— ACTIVITY —
From the entries below, return only the lines starting at the one that contains "None of these" and ending at the one that contains "A: Predicted affinity", exactly as they stand.

**** EXTRACTED ENTRIES ****

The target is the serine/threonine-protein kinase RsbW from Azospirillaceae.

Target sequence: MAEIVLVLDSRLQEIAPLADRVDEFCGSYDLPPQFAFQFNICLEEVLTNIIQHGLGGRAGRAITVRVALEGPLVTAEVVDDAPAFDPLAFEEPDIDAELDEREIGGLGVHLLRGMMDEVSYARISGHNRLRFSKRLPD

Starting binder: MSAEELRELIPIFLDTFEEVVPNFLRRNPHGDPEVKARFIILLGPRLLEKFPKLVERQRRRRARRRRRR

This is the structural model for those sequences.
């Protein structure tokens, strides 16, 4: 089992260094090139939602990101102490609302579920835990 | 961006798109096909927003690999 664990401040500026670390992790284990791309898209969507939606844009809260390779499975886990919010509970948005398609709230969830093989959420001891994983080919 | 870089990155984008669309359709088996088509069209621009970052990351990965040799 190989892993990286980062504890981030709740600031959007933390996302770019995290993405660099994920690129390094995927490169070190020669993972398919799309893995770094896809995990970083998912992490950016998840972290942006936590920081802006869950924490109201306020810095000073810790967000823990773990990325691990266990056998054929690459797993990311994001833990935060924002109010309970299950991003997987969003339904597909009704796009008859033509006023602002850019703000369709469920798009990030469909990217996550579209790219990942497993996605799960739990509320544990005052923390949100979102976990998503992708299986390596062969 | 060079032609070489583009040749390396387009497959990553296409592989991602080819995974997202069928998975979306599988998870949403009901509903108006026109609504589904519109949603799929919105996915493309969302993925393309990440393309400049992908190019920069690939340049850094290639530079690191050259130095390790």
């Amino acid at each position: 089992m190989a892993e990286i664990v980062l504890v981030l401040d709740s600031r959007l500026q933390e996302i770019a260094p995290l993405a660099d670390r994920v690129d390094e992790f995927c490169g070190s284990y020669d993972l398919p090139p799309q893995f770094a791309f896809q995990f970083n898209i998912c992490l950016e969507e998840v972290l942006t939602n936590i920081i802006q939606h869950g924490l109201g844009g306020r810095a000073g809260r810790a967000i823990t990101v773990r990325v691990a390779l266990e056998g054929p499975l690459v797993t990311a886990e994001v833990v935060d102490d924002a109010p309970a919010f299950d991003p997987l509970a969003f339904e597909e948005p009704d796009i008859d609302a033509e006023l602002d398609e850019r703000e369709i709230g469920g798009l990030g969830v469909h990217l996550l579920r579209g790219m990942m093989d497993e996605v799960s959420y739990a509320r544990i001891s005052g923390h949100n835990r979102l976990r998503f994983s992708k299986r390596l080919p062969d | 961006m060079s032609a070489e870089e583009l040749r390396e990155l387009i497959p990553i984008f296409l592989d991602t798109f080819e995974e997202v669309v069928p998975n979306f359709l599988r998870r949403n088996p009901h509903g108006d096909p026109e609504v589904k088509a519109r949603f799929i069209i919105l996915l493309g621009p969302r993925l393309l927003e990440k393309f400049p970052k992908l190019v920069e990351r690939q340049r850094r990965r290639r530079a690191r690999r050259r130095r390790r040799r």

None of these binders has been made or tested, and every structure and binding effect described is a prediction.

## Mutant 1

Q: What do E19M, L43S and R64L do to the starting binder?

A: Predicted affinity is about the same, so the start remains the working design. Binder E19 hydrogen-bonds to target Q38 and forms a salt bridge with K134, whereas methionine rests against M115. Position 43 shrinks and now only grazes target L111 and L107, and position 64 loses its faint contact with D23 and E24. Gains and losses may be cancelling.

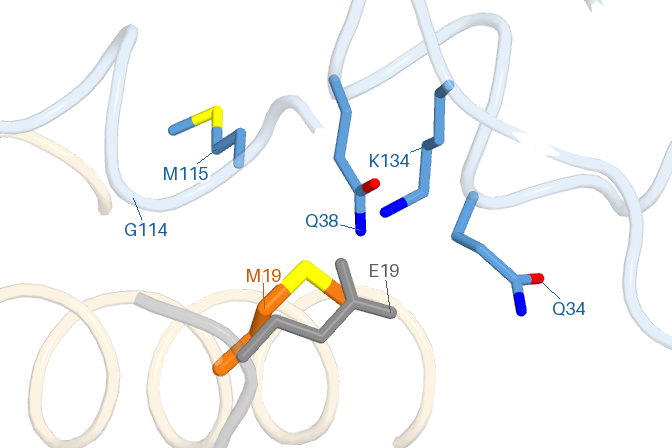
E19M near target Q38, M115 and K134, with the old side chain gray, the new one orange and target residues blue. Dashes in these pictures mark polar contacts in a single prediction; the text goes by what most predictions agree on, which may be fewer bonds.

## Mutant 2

****
**** EXTRACTED ENTRIES ****

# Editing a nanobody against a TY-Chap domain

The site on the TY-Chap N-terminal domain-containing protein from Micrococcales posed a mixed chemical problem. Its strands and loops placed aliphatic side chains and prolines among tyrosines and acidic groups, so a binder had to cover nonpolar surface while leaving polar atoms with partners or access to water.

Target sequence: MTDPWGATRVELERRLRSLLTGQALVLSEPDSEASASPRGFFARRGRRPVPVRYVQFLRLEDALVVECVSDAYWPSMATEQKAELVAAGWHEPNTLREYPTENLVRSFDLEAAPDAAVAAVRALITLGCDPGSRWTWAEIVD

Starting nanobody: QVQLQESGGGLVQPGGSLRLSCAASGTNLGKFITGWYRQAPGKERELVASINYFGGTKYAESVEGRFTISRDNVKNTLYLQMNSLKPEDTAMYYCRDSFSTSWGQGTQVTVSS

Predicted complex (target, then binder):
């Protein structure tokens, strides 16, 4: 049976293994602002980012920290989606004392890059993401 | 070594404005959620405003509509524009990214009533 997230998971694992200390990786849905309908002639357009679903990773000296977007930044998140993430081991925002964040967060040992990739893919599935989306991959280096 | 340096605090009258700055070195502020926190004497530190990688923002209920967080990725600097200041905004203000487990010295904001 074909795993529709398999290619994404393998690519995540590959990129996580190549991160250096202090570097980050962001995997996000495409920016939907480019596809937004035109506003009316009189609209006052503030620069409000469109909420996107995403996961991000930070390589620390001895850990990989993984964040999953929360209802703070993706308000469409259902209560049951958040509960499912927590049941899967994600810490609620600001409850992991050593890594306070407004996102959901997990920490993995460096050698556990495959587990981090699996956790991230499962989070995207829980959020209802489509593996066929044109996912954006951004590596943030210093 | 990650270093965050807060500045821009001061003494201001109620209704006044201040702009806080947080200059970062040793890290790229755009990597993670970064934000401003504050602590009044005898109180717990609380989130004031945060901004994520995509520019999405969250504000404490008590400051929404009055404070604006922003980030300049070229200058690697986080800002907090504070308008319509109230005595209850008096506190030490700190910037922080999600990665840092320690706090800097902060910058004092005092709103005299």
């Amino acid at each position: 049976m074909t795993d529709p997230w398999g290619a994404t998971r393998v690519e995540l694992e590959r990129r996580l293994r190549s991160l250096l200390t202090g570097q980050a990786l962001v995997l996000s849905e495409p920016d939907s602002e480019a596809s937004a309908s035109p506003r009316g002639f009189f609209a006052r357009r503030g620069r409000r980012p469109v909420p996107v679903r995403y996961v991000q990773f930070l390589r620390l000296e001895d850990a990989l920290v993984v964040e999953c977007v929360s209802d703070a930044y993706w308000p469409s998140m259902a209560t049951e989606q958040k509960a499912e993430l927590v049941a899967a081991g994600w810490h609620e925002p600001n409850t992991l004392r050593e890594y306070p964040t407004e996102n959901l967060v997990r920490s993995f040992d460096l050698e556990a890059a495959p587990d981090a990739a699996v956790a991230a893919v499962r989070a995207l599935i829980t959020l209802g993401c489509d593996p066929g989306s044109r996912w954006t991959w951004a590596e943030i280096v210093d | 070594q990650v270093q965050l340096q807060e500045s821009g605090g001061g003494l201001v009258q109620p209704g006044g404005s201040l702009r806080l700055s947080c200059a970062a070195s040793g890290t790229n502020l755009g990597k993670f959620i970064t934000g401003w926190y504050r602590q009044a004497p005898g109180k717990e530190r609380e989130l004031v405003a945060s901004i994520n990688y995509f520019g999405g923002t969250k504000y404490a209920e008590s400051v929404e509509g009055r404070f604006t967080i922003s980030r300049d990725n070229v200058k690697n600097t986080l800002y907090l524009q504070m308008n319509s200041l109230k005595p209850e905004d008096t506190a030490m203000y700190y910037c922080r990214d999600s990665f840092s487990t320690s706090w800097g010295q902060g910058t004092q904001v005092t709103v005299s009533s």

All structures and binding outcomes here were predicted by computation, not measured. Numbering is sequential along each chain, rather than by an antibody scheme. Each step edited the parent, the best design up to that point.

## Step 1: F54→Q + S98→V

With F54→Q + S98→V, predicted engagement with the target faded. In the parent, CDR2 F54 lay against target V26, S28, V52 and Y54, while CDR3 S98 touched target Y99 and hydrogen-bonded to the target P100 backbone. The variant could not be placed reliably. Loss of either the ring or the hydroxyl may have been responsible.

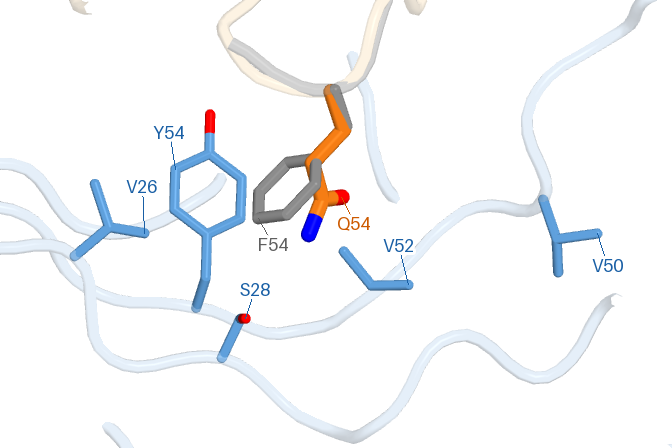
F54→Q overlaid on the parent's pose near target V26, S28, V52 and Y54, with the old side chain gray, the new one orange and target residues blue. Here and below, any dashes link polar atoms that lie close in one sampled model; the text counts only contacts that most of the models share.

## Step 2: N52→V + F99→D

****

— SOLUTION —
None of these binders has been made or tested, and every structure and binding effect described is a prediction.

## Mutant 1

Q: What do E19M, L43S and R64L do to the starting binder?

A: Predicted affinity is about the same, so the start remains the working design. Binder E19 hydrogen-bonds to target Q38 and forms a salt bridge with K134, whereas methionine rests against M115. Position 43 shrinks and now only grazes target L111 and L107, and position 64 loses its faint contact with D23 and E24. Gains and losses may be cancelling.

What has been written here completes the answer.